It is has often been joked, that whereas other countries have armies, Pakistan's army has a country. This is probably the most accurate appraisal of Pakistan’s predicament.
Pakistan suffers from an identity crisis, one that the establishment has attempted to resolve through imposing upon Pakistan the identity of a national security state. If security was the key premise for Pakistan's existence, a security apparatus was the vital organ holding up the country, protecting it from all that dares tear it apart. The most obvious enemy in this regard lay to the east of Pakistan, the state from which these Pakistani Muslims fled for protection, the state of India. Right from the 1950s, the army and its civilian allies settled on labeling India a perpetual existential threat to Pakistan, describing Kashmir as a symbol of Indian aggression, and determining that all decisions and actions in Pakistani policy must be made based on an underlying rationale of this constant Indian threat. The logic following from this constant national security crisis is that if national security is at the core of Pakistan's well being, then the organization best suited to deal with the national security threat is best suited to be in charge of Pakistan's well being. From this, the army was able to derive its power, and, as the years went by, the army developed a sense of entitlement, that became embedded in the thinking of most army officers.

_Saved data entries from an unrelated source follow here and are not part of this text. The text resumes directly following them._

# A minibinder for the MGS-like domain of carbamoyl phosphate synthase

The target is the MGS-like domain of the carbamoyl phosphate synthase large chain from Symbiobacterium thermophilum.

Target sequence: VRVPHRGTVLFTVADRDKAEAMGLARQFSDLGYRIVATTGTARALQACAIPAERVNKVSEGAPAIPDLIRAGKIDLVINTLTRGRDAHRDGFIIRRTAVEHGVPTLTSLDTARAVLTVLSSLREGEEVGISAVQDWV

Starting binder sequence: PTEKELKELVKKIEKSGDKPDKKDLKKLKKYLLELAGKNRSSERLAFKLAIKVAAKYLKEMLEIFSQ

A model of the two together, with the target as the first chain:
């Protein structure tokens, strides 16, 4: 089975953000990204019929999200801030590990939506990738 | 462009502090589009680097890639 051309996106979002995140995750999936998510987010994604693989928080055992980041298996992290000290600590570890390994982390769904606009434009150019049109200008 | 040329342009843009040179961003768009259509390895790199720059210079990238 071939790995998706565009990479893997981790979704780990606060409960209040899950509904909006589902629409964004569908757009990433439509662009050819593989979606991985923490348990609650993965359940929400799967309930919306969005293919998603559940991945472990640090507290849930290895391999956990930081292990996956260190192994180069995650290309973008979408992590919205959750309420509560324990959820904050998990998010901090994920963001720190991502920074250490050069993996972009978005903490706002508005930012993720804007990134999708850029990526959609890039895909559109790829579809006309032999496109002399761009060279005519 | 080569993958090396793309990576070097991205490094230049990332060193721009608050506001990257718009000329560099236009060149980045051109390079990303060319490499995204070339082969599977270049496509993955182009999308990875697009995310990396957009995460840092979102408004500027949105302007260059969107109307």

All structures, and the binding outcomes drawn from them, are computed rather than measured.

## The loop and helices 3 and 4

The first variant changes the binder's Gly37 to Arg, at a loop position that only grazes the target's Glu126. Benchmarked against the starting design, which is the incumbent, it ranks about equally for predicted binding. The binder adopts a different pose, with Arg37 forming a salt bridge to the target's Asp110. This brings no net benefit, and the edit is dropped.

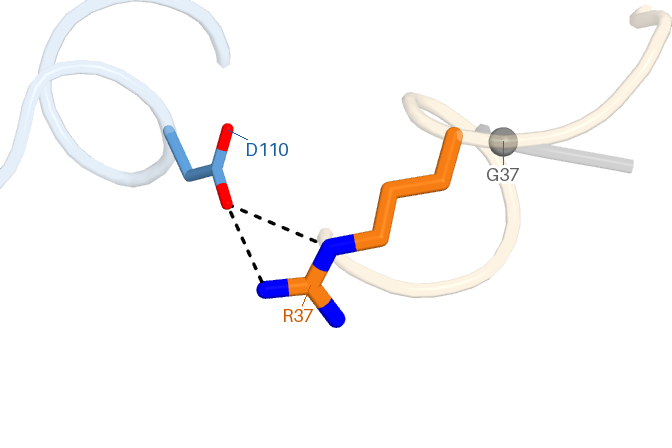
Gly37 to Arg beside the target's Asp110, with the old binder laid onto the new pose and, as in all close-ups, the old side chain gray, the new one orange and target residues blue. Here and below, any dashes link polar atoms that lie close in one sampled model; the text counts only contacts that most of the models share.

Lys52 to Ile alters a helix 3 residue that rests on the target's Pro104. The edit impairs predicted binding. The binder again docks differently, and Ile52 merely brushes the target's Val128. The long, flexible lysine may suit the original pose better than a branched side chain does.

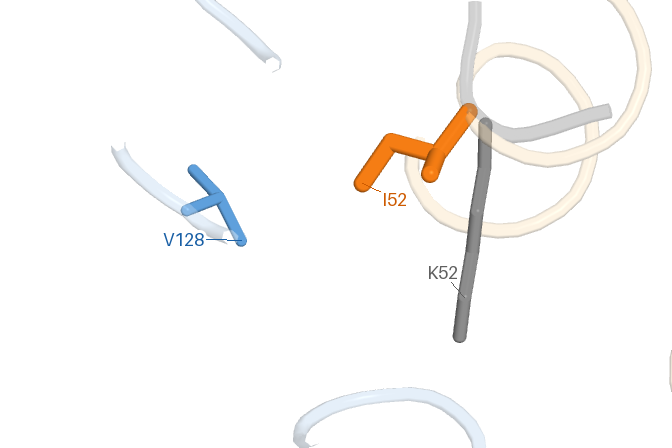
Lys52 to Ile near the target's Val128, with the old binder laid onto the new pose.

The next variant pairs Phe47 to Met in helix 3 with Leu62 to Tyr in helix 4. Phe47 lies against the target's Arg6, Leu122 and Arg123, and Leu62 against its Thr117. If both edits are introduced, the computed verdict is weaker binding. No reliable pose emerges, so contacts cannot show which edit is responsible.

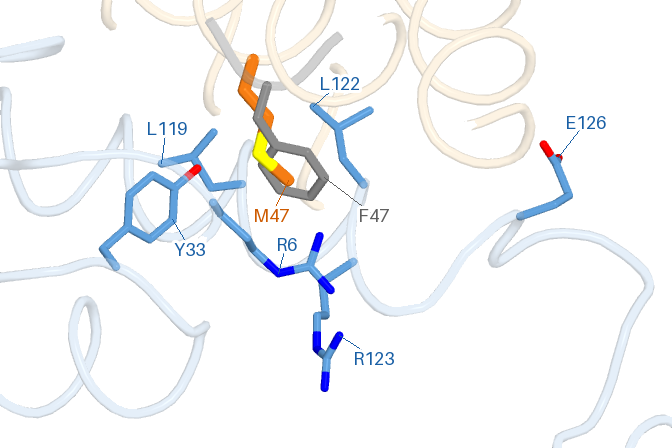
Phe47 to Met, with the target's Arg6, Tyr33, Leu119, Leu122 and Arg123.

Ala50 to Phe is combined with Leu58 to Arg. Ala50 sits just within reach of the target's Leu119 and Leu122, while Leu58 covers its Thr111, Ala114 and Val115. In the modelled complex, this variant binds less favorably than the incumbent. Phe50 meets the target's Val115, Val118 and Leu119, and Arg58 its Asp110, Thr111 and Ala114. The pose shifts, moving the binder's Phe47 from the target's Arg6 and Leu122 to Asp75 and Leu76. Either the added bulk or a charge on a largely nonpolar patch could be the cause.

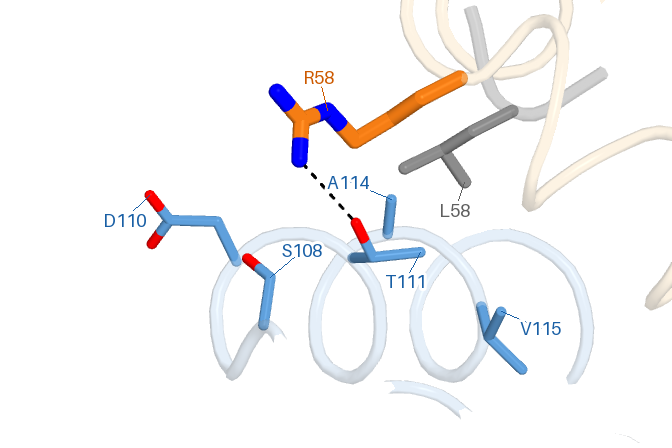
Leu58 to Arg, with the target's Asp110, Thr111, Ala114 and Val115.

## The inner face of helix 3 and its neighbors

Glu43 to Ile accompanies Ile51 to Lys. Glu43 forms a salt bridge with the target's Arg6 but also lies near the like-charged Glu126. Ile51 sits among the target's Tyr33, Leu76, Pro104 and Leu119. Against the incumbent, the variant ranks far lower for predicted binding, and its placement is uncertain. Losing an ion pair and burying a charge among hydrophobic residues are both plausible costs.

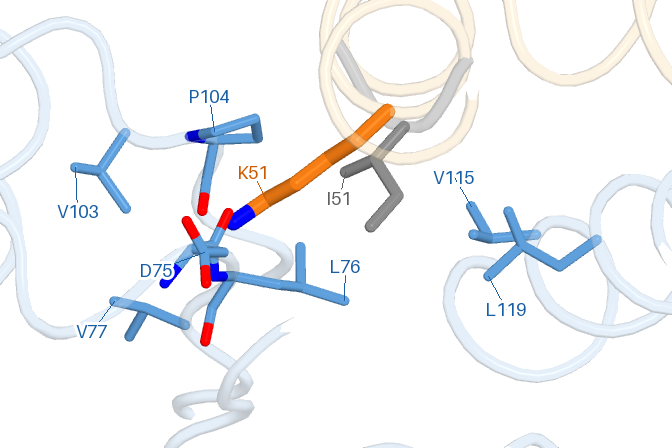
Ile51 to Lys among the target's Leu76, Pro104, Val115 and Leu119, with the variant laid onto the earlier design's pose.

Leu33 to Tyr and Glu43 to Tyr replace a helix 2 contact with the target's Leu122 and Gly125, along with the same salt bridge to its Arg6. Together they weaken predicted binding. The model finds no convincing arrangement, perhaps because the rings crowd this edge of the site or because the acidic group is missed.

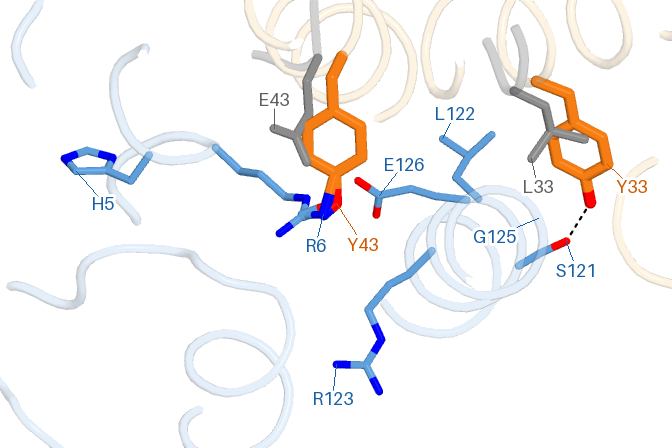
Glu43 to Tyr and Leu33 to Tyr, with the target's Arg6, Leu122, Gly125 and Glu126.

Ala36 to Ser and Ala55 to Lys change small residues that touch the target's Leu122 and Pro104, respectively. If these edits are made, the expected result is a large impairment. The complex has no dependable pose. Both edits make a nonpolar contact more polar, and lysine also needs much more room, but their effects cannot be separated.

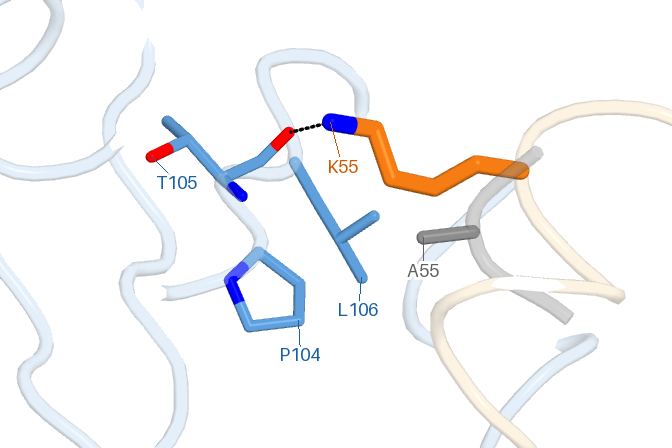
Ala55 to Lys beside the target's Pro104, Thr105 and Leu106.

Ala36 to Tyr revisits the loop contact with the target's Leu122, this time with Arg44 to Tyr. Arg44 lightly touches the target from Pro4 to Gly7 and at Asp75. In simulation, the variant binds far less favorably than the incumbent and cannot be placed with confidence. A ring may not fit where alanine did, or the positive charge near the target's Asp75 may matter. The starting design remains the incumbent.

Pakistan’s first military ruler displayed his disdain towards other institutions of the country in his patronizingly titled autobiography “Friends not Masters,” in which he makes his “dislike of both politics and politicians” plain. This sense of entitlement in the army, and contempt for the political institutions that competed with the army for control, meant the army made every effort to keep the politicians away from any serious hold on power, except those politicians who depended on the army, and ruled within the framework the army set for them. There have been three moments, when the army has had to relinquish this control.
Firstly, there was the 1971 war, in which the Pakistani army was decimated and unable to take the reins of the country and reconstruct it. This burden fell upon the civilian leadership headed by Zulfiqar Bhutto. Bhutto had the opportunity at this point to relegate the army to a permanent position of subordination to the civilian government, an opportunity he squandered, while at the same time treating the army leadership with contempt. The army took time to rebuild, and shake off the skeletons of the ‘71 war, an experience that, as Stephen Cohen claims, left the army with a thirst for retribution against all those who they claimed participated in bringing about the humiliation of the army. The army retook control of the country from the civilian leadership with a vengeance, even having Zulfiqar Bhutto hanged. The civilian political leadership was swiftly dismantled.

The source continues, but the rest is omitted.